Your output should be everything below from the line containing "The CDR2 mutation" down to the line containing "## D54S and N104R", both ends included, copied exactly, with pictures left out.
--- THE DATA Enclosed Below ---
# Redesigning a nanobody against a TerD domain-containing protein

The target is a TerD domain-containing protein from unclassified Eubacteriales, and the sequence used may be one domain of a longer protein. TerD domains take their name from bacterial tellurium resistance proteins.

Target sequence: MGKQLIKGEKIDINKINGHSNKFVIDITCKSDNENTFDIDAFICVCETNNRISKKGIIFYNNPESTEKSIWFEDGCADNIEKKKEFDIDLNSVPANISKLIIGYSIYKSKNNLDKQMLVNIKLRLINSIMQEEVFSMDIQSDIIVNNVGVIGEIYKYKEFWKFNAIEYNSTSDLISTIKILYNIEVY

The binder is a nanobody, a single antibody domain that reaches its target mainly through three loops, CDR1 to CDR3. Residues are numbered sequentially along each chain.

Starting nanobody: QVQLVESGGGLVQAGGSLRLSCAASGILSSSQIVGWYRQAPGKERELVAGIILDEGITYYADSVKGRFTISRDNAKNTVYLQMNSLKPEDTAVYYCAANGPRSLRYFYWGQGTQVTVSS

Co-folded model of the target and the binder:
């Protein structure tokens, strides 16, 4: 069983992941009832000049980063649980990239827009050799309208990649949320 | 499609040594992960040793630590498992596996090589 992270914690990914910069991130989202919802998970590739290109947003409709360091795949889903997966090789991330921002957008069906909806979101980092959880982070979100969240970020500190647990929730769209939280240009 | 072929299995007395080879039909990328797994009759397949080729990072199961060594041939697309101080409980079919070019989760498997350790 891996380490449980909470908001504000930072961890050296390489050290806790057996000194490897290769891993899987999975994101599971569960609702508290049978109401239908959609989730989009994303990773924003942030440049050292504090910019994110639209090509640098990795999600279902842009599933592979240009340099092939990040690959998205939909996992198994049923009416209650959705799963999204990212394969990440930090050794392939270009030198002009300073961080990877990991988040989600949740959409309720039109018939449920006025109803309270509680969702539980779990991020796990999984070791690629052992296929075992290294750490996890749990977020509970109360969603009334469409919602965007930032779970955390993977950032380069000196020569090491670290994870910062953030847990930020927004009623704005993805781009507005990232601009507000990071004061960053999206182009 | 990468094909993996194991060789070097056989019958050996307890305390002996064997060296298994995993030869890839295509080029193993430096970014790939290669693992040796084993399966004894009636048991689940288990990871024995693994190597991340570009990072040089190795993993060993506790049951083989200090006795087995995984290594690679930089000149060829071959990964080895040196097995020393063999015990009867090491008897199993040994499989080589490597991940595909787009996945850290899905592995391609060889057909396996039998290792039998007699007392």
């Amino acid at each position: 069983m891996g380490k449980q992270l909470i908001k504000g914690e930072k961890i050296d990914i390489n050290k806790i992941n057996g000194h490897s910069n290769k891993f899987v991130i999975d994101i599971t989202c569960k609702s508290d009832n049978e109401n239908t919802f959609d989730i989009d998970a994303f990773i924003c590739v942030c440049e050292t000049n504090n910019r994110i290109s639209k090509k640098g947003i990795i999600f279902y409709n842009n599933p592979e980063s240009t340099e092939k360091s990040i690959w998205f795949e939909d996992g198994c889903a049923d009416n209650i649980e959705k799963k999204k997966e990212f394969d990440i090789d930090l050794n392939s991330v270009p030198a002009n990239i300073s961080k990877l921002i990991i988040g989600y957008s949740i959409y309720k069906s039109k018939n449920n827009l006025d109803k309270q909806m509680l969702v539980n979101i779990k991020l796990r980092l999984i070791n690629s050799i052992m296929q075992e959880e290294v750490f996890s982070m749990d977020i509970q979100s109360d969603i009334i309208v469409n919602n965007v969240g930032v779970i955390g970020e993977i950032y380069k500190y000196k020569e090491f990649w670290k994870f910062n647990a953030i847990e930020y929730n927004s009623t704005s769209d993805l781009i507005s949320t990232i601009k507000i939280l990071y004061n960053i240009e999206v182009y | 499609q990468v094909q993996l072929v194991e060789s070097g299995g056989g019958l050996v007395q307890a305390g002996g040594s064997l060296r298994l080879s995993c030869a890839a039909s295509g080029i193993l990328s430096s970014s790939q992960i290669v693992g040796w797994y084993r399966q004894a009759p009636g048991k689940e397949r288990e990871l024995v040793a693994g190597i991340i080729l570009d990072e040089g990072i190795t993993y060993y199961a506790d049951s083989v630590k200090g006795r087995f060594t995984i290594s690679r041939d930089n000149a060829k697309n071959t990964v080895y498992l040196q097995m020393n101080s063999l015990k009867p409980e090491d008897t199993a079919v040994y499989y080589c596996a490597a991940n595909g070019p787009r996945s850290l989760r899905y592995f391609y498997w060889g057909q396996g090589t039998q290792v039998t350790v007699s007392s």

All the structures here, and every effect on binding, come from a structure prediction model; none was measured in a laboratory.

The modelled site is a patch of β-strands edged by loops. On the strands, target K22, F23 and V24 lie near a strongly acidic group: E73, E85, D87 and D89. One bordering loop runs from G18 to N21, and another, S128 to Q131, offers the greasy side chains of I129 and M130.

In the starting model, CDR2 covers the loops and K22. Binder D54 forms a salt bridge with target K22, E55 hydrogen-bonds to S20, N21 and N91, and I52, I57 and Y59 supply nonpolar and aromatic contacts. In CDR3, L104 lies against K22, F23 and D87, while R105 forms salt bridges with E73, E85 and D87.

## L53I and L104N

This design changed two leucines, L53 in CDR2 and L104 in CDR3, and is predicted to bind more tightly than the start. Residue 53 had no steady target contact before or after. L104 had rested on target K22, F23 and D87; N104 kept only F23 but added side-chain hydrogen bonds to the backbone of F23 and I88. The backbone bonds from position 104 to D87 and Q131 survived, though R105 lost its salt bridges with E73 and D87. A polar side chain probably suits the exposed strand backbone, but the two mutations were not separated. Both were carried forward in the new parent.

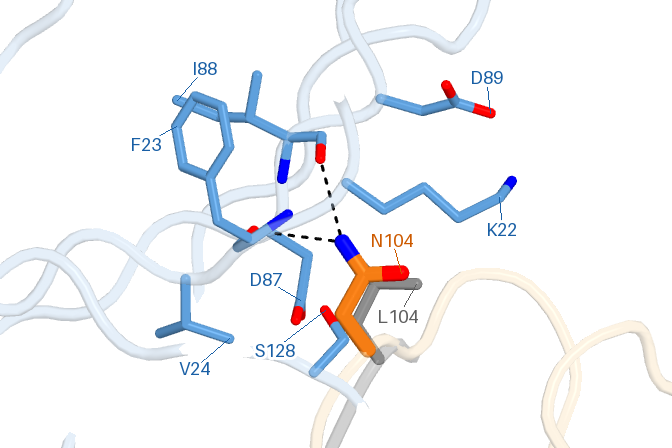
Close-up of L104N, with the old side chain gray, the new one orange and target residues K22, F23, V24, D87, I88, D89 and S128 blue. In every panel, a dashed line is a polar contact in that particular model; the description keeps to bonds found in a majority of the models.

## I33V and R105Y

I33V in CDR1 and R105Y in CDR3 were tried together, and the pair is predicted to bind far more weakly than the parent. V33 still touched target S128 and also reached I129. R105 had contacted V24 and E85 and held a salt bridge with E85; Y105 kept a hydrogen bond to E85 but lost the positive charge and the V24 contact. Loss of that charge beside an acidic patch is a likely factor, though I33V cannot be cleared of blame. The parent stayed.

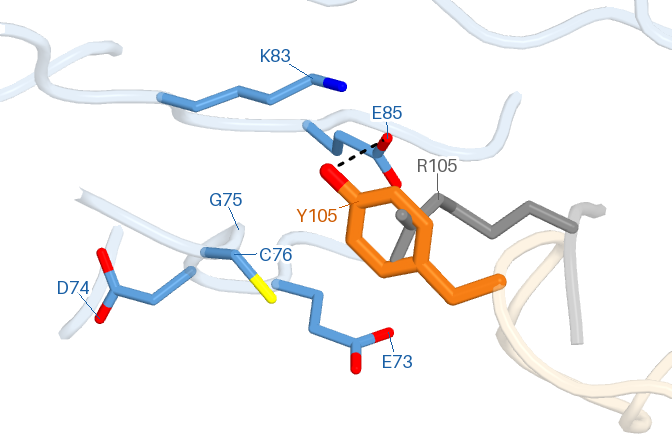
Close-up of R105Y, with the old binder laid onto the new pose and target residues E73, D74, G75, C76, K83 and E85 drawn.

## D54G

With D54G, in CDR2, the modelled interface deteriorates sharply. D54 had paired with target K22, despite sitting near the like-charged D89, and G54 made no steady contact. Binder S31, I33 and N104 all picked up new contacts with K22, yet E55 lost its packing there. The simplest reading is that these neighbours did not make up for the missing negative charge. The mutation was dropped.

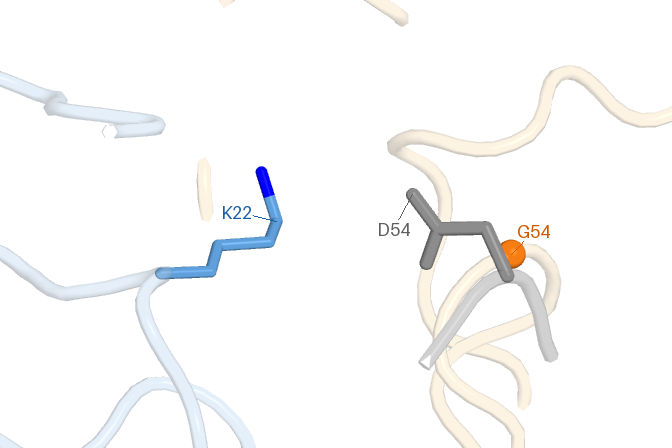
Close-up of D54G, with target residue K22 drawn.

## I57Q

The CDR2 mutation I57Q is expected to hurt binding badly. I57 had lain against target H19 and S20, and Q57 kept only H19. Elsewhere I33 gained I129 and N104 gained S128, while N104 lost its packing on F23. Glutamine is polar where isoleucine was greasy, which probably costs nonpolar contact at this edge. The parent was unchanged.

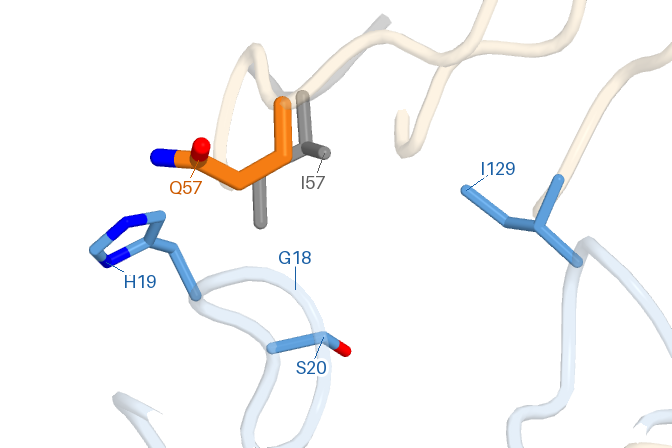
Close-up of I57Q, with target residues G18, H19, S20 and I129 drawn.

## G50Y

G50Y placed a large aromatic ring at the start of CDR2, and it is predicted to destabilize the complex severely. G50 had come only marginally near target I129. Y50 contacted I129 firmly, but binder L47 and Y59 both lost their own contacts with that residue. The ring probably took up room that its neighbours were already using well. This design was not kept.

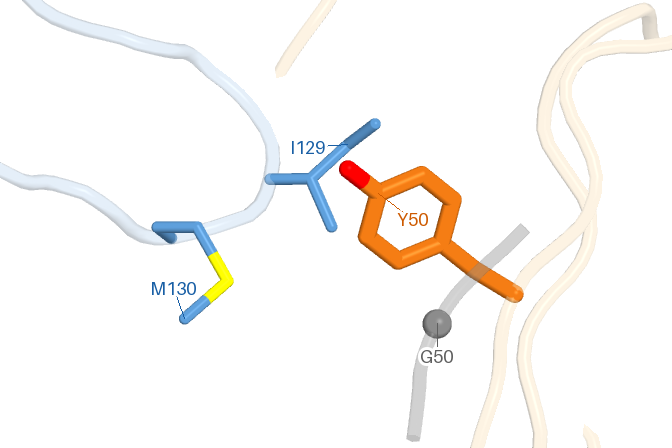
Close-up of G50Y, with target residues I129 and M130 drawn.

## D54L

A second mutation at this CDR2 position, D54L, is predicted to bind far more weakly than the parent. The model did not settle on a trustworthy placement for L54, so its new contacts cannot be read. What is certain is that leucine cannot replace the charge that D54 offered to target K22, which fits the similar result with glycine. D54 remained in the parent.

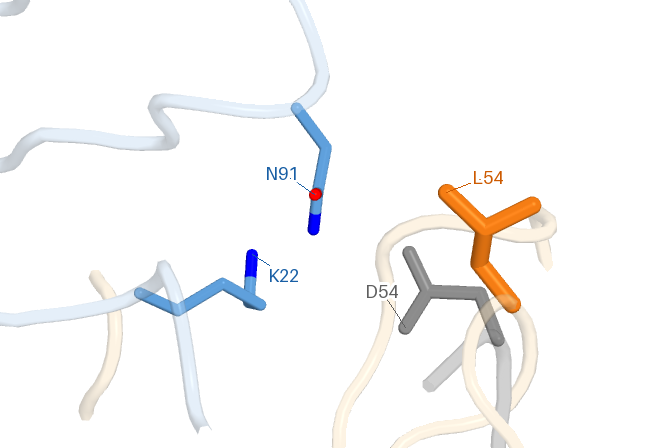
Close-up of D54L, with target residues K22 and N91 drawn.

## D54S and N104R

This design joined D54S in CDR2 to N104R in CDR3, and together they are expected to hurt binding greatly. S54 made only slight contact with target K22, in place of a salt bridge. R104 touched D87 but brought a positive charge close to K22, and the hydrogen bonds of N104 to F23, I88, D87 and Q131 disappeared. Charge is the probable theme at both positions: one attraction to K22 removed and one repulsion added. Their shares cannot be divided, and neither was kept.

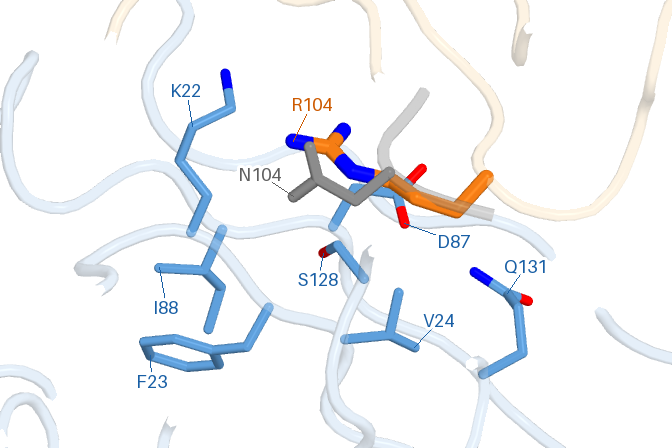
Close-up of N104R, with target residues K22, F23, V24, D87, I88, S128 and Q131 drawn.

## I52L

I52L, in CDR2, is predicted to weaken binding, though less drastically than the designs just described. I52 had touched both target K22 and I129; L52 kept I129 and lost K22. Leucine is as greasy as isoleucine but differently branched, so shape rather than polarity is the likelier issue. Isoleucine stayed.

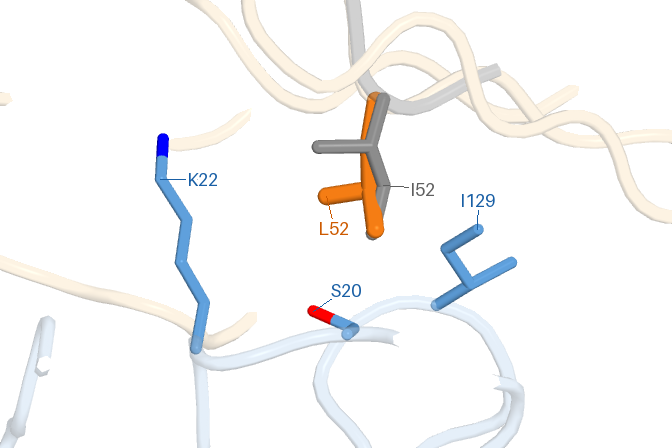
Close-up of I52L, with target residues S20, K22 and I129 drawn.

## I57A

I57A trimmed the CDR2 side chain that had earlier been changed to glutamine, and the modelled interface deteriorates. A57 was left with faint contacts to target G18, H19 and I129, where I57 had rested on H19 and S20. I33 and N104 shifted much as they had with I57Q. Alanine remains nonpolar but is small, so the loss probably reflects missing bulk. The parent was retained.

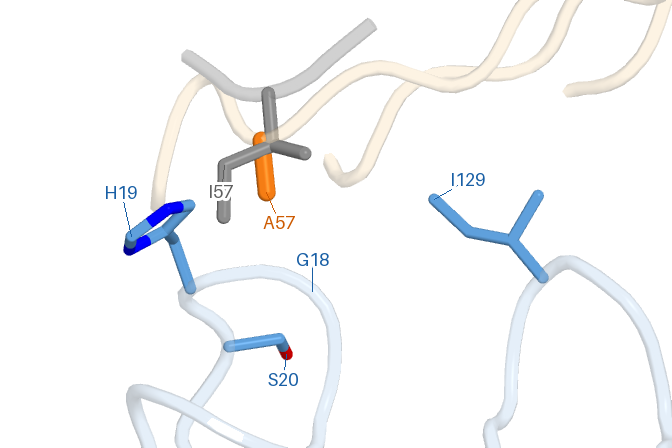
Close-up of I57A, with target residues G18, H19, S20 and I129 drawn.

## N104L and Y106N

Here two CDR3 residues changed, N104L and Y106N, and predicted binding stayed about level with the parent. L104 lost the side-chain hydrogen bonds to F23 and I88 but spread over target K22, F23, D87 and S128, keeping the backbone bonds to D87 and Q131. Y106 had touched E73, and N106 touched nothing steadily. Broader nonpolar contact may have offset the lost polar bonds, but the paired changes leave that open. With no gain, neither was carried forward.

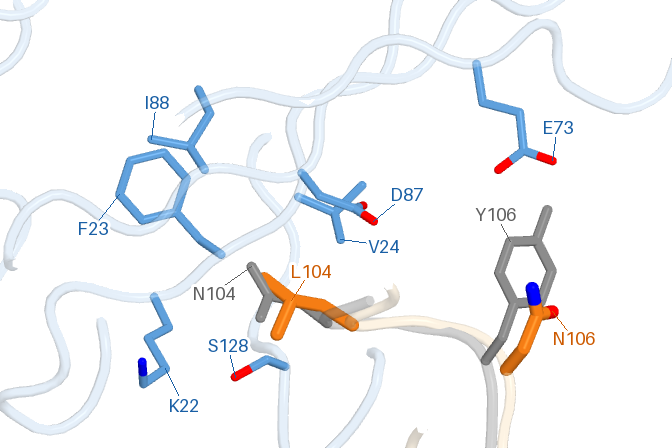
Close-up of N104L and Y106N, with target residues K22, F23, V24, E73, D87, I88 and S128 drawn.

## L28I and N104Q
--- End of Enclosed THE DATA ---
*TASK OUTPUT*:
The CDR2 mutation I57Q is expected to hurt binding badly. I57 had lain against target H19 and S20, and Q57 kept only H19. Elsewhere I33 gained I129 and N104 gained S128, while N104 lost its packing on F23. Glutamine is polar where isoleucine was greasy, which probably costs nonpolar contact at this edge. The parent was unchanged.

Close-up of I57Q, with target residues G18, H19, S20 and I129 drawn.

## G50Y

G50Y placed a large aromatic ring at the start of CDR2, and it is predicted to destabilize the complex severely. G50 had come only marginally near target I129. Y50 contacted I129 firmly, but binder L47 and Y59 both lost their own contacts with that residue. The ring probably took up room that its neighbours were already using well. This design was not kept.

Close-up of G50Y, with target residues I129 and M130 drawn.

## D54L

A second mutation at this CDR2 position, D54L, is predicted to bind far more weakly than the parent. The model did not settle on a trustworthy placement for L54, so its new contacts cannot be read. What is certain is that leucine cannot replace the charge that D54 offered to target K22, which fits the similar result with glycine. D54 remained in the parent.

Close-up of D54L, with target residues K22 and N91 drawn.

## D54S and N104R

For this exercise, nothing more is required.